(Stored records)
----------------------------------------

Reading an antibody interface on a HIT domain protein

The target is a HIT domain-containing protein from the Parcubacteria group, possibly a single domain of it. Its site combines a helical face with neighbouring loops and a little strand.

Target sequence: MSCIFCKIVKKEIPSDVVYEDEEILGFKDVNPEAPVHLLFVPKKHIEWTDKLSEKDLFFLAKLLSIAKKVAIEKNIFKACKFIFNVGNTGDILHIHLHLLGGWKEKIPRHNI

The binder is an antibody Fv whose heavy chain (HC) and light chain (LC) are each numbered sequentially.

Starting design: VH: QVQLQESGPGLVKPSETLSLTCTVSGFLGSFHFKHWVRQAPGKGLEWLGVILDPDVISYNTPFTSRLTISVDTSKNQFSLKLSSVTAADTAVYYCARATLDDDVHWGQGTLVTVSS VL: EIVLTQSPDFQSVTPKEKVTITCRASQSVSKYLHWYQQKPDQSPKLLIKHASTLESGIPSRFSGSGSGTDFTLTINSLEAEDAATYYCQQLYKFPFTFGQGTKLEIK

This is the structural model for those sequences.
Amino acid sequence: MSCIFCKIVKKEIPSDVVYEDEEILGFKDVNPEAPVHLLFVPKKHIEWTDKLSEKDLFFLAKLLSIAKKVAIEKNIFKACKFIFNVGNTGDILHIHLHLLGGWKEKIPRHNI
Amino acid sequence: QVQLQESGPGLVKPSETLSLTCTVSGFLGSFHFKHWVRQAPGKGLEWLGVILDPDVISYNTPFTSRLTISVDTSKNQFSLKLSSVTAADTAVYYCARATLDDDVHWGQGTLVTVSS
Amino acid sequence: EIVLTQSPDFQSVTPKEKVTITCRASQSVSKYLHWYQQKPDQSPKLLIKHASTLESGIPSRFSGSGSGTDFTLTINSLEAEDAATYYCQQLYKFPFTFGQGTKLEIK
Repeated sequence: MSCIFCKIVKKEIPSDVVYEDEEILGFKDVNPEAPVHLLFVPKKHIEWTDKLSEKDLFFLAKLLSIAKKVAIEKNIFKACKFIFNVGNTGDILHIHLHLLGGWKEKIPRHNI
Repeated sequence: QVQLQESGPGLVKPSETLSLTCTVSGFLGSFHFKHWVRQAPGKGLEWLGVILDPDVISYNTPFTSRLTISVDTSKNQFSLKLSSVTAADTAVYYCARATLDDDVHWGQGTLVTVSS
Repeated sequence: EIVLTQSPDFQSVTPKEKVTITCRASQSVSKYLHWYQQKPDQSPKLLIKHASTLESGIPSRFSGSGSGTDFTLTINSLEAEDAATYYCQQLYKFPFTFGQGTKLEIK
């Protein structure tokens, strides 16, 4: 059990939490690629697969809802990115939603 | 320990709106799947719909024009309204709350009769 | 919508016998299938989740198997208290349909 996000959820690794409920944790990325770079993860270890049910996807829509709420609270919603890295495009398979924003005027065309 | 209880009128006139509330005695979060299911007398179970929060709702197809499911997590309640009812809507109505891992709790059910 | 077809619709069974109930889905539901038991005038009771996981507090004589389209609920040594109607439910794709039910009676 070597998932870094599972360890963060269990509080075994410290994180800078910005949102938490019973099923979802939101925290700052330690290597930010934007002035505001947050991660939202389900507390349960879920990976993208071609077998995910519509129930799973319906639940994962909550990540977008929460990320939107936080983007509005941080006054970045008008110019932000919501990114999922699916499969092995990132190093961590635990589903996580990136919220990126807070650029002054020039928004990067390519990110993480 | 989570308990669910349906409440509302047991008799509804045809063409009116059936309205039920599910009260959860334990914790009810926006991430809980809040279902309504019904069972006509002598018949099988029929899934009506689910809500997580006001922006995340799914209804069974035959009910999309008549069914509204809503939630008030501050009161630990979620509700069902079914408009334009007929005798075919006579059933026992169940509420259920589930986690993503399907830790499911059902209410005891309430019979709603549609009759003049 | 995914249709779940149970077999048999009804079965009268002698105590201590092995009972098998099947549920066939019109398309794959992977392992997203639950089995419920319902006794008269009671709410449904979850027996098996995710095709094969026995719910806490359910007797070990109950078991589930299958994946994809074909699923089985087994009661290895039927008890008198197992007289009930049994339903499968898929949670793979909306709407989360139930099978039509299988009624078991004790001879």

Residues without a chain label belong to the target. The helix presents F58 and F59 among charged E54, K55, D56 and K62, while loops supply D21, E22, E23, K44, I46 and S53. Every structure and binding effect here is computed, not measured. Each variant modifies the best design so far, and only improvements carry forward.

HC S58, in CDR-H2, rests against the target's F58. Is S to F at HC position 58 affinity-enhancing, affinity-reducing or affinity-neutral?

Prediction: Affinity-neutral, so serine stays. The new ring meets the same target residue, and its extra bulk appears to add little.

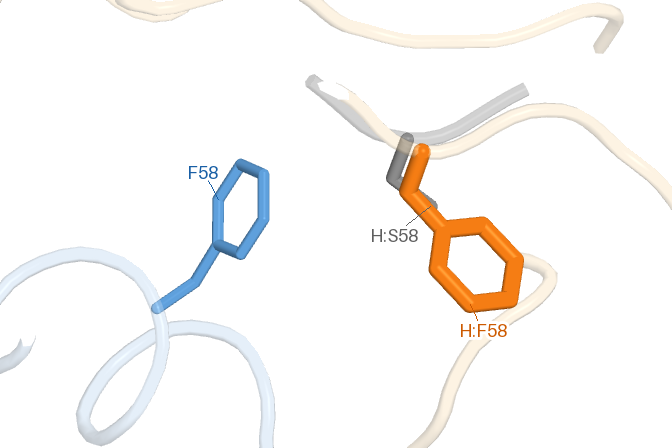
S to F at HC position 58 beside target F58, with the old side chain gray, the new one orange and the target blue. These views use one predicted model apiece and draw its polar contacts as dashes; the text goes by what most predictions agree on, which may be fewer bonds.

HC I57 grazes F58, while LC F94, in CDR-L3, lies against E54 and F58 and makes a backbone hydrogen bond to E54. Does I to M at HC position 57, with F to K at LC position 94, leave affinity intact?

----------------------------------------

Repeat the entries exactly, without pictures.

Reading an antibody interface on a HIT domain protein

The target is a HIT domain-containing protein from the Parcubacteria group, possibly a single domain of it. Its site combines a helical face with neighbouring loops and a little strand.

Target sequence: MSCIFCKIVKKEIPSDVVYEDEEILGFKDVNPEAPVHLLFVPKKHIEWTDKLSEKDLFFLAKLLSIAKKVAIEKNIFKACKFIFNVGNTGDILHIHLHLLGGWKEKIPRHNI

The binder is an antibody Fv whose heavy chain (HC) and light chain (LC) are each numbered sequentially.

Starting design: VH: QVQLQESGPGLVKPSETLSLTCTVSGFLGSFHFKHWVRQAPGKGLEWLGVILDPDVISYNTPFTSRLTISVDTSKNQFSLKLSSVTAADTAVYYCARATLDDDVHWGQGTLVTVSS VL: EIVLTQSPDFQSVTPKEKVTITCRASQSVSKYLHWYQQKPDQSPKLLIKHASTLESGIPSRFSGSGSGTDFTLTINSLEAEDAATYYCQQLYKFPFTFGQGTKLEIK

This is the structural model for those sequences.
Amino acid sequence: MSCIFCKIVKKEIPSDVVYEDEEILGFKDVNPEAPVHLLFVPKKHIEWTDKLSEKDLFFLAKLLSIAKKVAIEKNIFKACKFIFNVGNTGDILHIHLHLLGGWKEKIPRHNI
Amino acid sequence: QVQLQESGPGLVKPSETLSLTCTVSGFLGSFHFKHWVRQAPGKGLEWLGVILDPDVISYNTPFTSRLTISVDTSKNQFSLKLSSVTAADTAVYYCARATLDDDVHWGQGTLVTVSS
Amino acid sequence: EIVLTQSPDFQSVTPKEKVTITCRASQSVSKYLHWYQQKPDQSPKLLIKHASTLESGIPSRFSGSGSGTDFTLTINSLEAEDAATYYCQQLYKFPFTFGQGTKLEIK
Repeated sequence: MSCIFCKIVKKEIPSDVVYEDEEILGFKDVNPEAPVHLLFVPKKHIEWTDKLSEKDLFFLAKLLSIAKKVAIEKNIFKACKFIFNVGNTGDILHIHLHLLGGWKEKIPRHNI
Repeated sequence: QVQLQESGPGLVKPSETLSLTCTVSGFLGSFHFKHWVRQAPGKGLEWLGVILDPDVISYNTPFTSRLTISVDTSKNQFSLKLSSVTAADTAVYYCARATLDDDVHWGQGTLVTVSS
Repeated sequence: EIVLTQSPDFQSVTPKEKVTITCRASQSVSKYLHWYQQKPDQSPKLLIKHASTLESGIPSRFSGSGSGTDFTLTINSLEAEDAATYYCQQLYKFPFTFGQGTKLEIK
């Protein structure tokens, strides 16, 4: 059990939490690629697969809802990115939603 | 320990709106799947719909024009309204709350009769 | 919508016998299938989740198997208290349909 996000959820690794409920944790990325770079993860270890049910996807829509709420609270919603890295495009398979924003005027065309 | 209880009128006139509330005695979060299911007398179970929060709702197809499911997590309640009812809507109505891992709790059910 | 077809619709069974109930889905539901038991005038009771996981507090004589389209609920040594109607439910794709039910009676 070597998932870094599972360890963060269990509080075994410290994180800078910005949102938490019973099923979802939101925290700052330690290597930010934007002035505001947050991660939202389900507390349960879920990976993208071609077998995910519509129930799973319906639940994962909550990540977008929460990320939107936080983007509005941080006054970045008008110019932000919501990114999922699916499969092995990132190093961590635990589903996580990136919220990126807070650029002054020039928004990067390519990110993480 | 989570308990669910349906409440509302047991008799509804045809063409009116059936309205039920599910009260959860334990914790009810926006991430809980809040279902309504019904069972006509002598018949099988029929899934009506689910809500997580006001922006995340799914209804069974035959009910999309008549069914509204809503939630008030501050009161630990979620509700069902079914408009334009007929005798075919006579059933026992169940509420259920589930986690993503399907830790499911059902209410005891309430019979709603549609009759003049 | 995914249709779940149970077999048999009804079965009268002698105590201590092995009972098998099947549920066939019109398309794959992977392992997203639950089995419920319902006794008269009671709410449904979850027996098996995710095709094969026995719910806490359910007797070990109950078991589930299958994946994809074909699923089985087994009661290895039927008890008198197992007289009930049994339903499968898929949670793979909306709407989360139930099978039509299988009624078991004790001879």

Residues without a chain label belong to the target. The helix presents F58 and F59 among charged E54, K55, D56 and K62, while loops supply D21, E22, E23, K44, I46 and S53. Every structure and binding effect here is computed, not measured. Each variant modifies the best design so far, and only improvements carry forward.

HC S58, in CDR-H2, rests against the target's F58. Is S to F at HC position 58 affinity-enhancing, affinity-reducing or affinity-neutral?

Prediction: Affinity-neutral, so serine stays. The new ring meets the same target residue, and its extra bulk appears to add little.

S to F at HC position 58 beside target F58, with the old side chain gray, the new one orange and the target blue. These views use one predicted model apiece and draw its polar contacts as dashes; the text goes by what most predictions agree on, which may be fewer bonds.

HC I57 grazes F58, while LC F94, in CDR-L3, lies against E54 and F58 and makes a backbone hydrogen bond to E54. Does I to M at HC position 57, with F to K at LC position 94, leave affinity intact?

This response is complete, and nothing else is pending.